Earlier this week I was mucking around with a simplistic ChatBot I’m building (FYI, Streamlit is an amazing framework to help build GUIs if you’re terrible at frontend design like I am) and I came across an additional parameter that can be passed when making a streaming ChatCompletion. You can pass an additional parameter called stream_options which will provide the token usage of the ChatCompletion in the the second to last chunk delivered back to the client. I’m not sure when this was introduced or how I missed it, but it removes the need to calculate this yourself with a tokenizer.
response = client.chat.completions.create(
model=deployment_name,
messages= [
{"role":"user",
"content": message}
],
max_tokens=200,
stream=True,
stream_options={
"include_usage": True
}
)
Below you’ll see a sample response from a streaming ChatCompletion when including the stream_options property. In the chunk before the final chunk (there is a final check not visible in this image), the usage statistics are provided and can be extracted.

This provides a much better option than trying to calculate this yourself. I tested this with 3.5-turbo and 4o (both with text and images) and it gave me back the token usage as expected (I’m using API version 2024-02-01). I threw together some very simple (and if it’s coming from me it’s likely gonna be simple because my coding skills leave a lot to be desired) to capture these metrics and return them as part of the completion.

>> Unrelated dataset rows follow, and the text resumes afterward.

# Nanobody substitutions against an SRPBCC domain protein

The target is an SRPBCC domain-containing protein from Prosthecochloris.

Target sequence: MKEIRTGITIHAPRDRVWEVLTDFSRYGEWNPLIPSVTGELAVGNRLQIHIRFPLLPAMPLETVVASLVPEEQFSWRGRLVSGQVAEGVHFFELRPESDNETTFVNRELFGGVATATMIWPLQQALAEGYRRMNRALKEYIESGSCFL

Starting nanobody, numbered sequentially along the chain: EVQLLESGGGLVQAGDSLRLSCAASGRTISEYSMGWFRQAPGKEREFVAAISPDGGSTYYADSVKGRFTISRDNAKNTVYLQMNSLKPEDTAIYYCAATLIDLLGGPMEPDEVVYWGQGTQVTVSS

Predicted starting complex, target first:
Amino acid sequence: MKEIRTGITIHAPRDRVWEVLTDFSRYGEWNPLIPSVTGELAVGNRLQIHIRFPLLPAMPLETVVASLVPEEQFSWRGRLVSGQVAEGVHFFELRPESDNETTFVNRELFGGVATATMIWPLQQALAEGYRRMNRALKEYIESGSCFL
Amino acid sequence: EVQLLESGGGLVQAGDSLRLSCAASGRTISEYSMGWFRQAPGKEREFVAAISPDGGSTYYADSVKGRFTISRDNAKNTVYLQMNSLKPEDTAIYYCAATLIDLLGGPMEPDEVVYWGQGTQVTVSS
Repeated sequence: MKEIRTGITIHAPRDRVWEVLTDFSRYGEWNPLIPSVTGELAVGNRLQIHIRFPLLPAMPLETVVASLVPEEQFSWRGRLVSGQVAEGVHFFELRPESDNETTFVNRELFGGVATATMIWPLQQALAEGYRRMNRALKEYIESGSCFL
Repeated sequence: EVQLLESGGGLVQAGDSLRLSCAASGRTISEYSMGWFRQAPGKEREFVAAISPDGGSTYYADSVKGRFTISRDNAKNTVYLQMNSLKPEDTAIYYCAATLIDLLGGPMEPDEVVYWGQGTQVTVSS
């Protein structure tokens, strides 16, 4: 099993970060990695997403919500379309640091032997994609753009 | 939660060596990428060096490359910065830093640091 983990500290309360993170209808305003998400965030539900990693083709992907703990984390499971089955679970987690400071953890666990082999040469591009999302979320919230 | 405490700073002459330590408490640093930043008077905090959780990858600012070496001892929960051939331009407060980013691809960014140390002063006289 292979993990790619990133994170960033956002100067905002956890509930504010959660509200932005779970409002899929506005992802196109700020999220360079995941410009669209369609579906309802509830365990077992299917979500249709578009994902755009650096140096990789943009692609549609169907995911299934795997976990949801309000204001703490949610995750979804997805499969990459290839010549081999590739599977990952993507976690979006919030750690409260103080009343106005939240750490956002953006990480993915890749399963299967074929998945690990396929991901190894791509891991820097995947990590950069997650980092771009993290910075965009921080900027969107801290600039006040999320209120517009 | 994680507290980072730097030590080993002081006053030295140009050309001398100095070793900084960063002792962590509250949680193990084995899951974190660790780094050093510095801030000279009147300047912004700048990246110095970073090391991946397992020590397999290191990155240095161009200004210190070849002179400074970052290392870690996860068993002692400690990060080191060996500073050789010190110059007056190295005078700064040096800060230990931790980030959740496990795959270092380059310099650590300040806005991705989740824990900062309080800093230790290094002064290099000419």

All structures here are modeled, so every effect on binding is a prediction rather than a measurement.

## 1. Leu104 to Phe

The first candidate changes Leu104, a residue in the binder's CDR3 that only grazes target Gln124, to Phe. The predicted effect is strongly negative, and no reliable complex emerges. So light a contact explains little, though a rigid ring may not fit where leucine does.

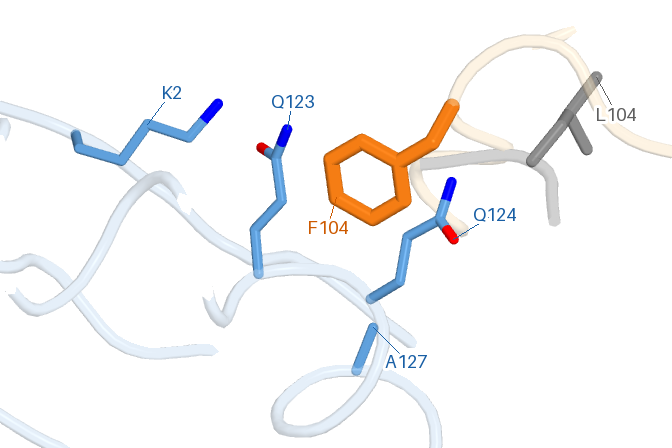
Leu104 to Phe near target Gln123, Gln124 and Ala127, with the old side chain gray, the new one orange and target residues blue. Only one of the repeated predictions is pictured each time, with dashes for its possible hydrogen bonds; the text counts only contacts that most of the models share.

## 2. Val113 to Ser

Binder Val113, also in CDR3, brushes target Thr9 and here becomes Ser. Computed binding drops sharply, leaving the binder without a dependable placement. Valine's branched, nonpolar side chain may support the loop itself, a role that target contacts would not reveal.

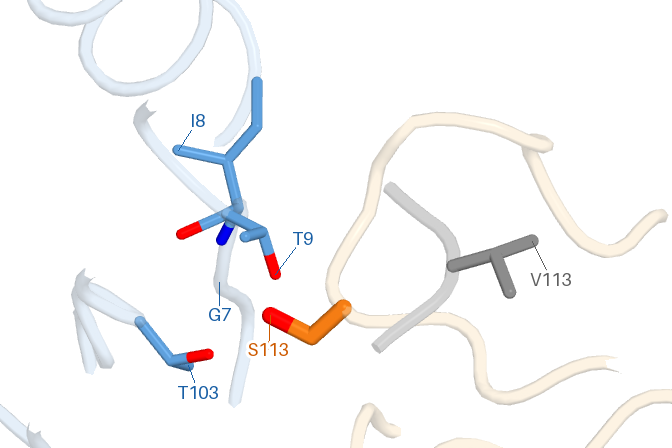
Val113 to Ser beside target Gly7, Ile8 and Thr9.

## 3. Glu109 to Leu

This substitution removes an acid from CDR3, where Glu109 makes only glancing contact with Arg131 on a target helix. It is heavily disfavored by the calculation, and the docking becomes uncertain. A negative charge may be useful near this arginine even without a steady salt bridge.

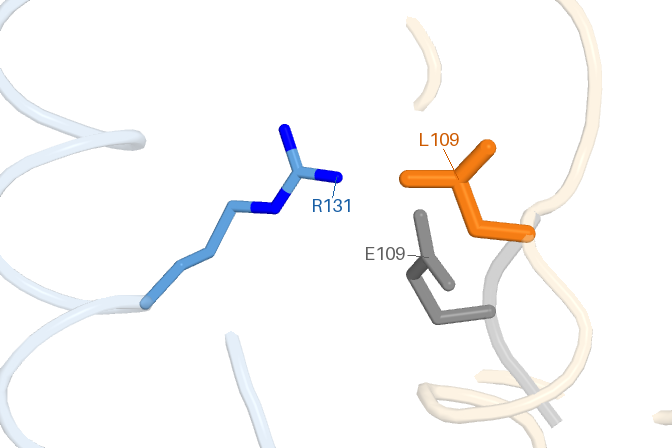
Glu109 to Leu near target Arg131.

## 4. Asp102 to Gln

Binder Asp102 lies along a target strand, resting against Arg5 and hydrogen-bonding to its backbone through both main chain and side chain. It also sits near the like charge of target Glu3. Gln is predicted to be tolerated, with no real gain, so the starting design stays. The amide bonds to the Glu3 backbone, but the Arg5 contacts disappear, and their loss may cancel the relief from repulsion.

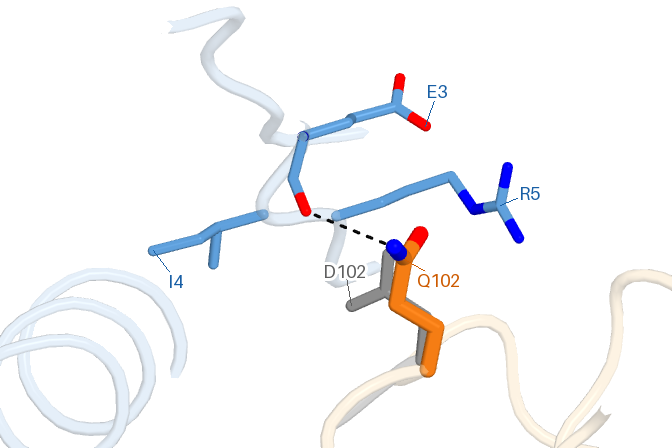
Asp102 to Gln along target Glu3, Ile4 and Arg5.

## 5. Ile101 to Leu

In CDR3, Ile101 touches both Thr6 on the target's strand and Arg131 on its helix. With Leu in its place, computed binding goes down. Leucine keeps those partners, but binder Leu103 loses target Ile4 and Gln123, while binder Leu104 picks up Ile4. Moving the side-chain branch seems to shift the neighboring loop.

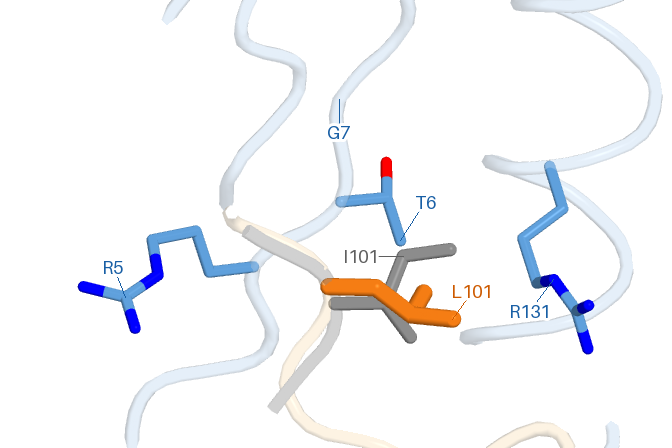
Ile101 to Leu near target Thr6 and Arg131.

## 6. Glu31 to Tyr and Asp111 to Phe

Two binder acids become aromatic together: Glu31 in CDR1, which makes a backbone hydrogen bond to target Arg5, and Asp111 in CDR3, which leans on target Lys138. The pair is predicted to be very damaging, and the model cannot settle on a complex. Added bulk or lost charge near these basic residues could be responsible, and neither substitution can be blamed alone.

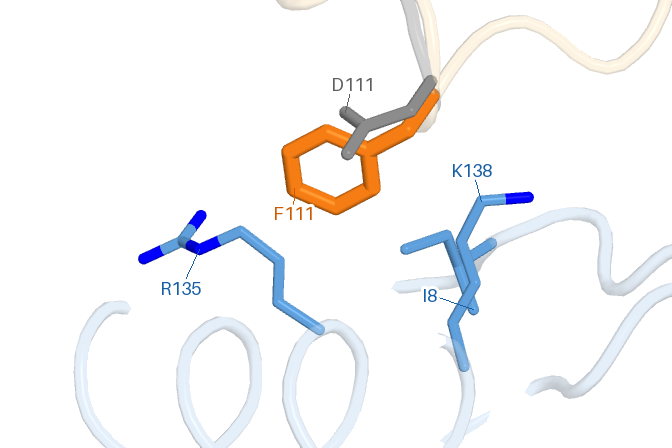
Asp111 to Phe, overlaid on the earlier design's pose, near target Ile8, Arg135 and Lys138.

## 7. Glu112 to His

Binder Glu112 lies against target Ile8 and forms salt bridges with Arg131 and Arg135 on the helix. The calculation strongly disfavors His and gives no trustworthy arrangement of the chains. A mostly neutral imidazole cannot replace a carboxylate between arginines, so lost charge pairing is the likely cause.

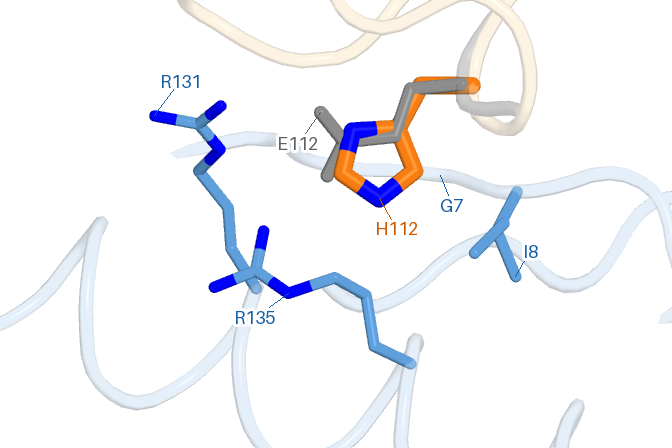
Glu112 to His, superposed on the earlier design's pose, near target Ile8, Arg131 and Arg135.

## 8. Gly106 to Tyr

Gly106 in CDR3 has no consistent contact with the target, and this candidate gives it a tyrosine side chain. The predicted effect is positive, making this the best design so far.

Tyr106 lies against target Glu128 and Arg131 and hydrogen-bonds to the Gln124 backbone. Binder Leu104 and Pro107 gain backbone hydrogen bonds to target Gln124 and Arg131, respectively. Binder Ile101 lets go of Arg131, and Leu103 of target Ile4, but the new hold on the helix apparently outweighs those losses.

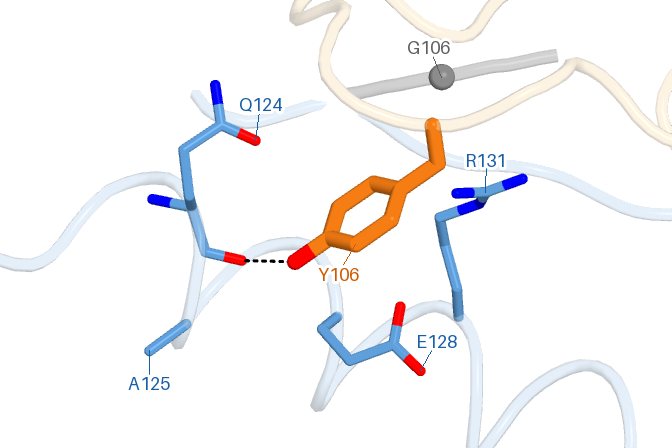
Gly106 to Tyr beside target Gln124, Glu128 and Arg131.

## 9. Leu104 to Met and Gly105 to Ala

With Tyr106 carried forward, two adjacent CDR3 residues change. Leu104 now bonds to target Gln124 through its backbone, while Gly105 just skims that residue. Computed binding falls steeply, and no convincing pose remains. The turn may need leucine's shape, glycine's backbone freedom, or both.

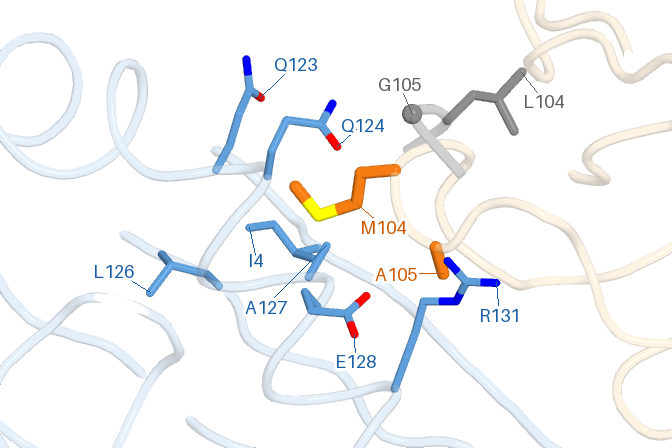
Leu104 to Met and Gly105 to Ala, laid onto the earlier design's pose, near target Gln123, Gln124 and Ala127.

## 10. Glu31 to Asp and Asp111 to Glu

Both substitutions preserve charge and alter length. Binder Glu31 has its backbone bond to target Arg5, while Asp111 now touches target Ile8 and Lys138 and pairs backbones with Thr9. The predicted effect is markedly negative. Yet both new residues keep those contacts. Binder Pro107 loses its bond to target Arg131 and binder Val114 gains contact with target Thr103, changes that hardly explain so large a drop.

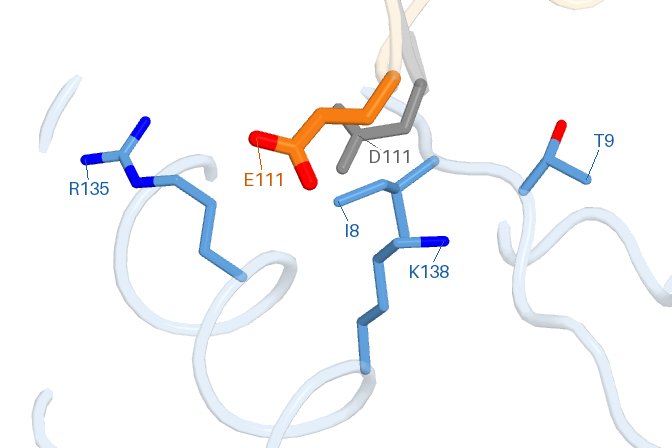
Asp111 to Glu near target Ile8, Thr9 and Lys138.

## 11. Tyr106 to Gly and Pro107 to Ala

# Class to support completion and token usage
class ChatMessage:
def __init__(self, full_response, prompt_tokens, completion_tokens, total_tokens):
self.full_response = full_response
self.prompt_tokens = prompt_tokens
self.completion_tokens = completion_tokens
self.total_tokens = total_tokens
# Streaming chat completions
async def get_streaming_chat_completion(client, deployment_name, messages, max_tokens):
response = client.chat.completions.create(
model=deployment_name,
messages=messages,
max_tokens=max_tokens,
stream=True,
stream_options={
"include_usage": True
}
)
assistant_message = st.chat_message("assistant")
full_response = ""
with assistant_message:
message_placeholder = st.empty()
# Intialize token counts
t_tokens = 0
c_tokens = 0
p_tokens = 0
usage_dict = None
for chunk in response:
if chunk.usage:
usage_dict = chunk.usage
if p_tokens == 0:
p_tokens = usage_dict.prompt_tokens
c_tokens = usage_dict.completion_tokens
t_tokens = usage_dict.total_tokens
if hasattr(chunk, 'choices') and chunk.choices:
content = chunk.choices[0].delta.content
if content is not None:
full_response += content
message_placeholder.markdown(full_response)
if full_response == "":
full_response = "Sorry, I was unable to generate a response."
return ChatMessage(full_response, p_tokens, c_tokens, t_tokens)
For those of using APIM as a Generative AI Gateway, you won’t have to worry about this for most of the OpenAI models offered through AOAI because the policy snippet I mentioned earlier will be improved to support additional models beyond what it supports today. For those of you using third-party gateways, this is likely relevant and may help to simplify your code and eliminate the discrepancies you see from calculating token usage yourself vs what you’re seeing displayed within the AOAI instance.
Well folks, this post was short and sweet. Hopefully this small tidbit of information helps a few folks out there who were going the tokenizer route. Any simplification these days is welcome!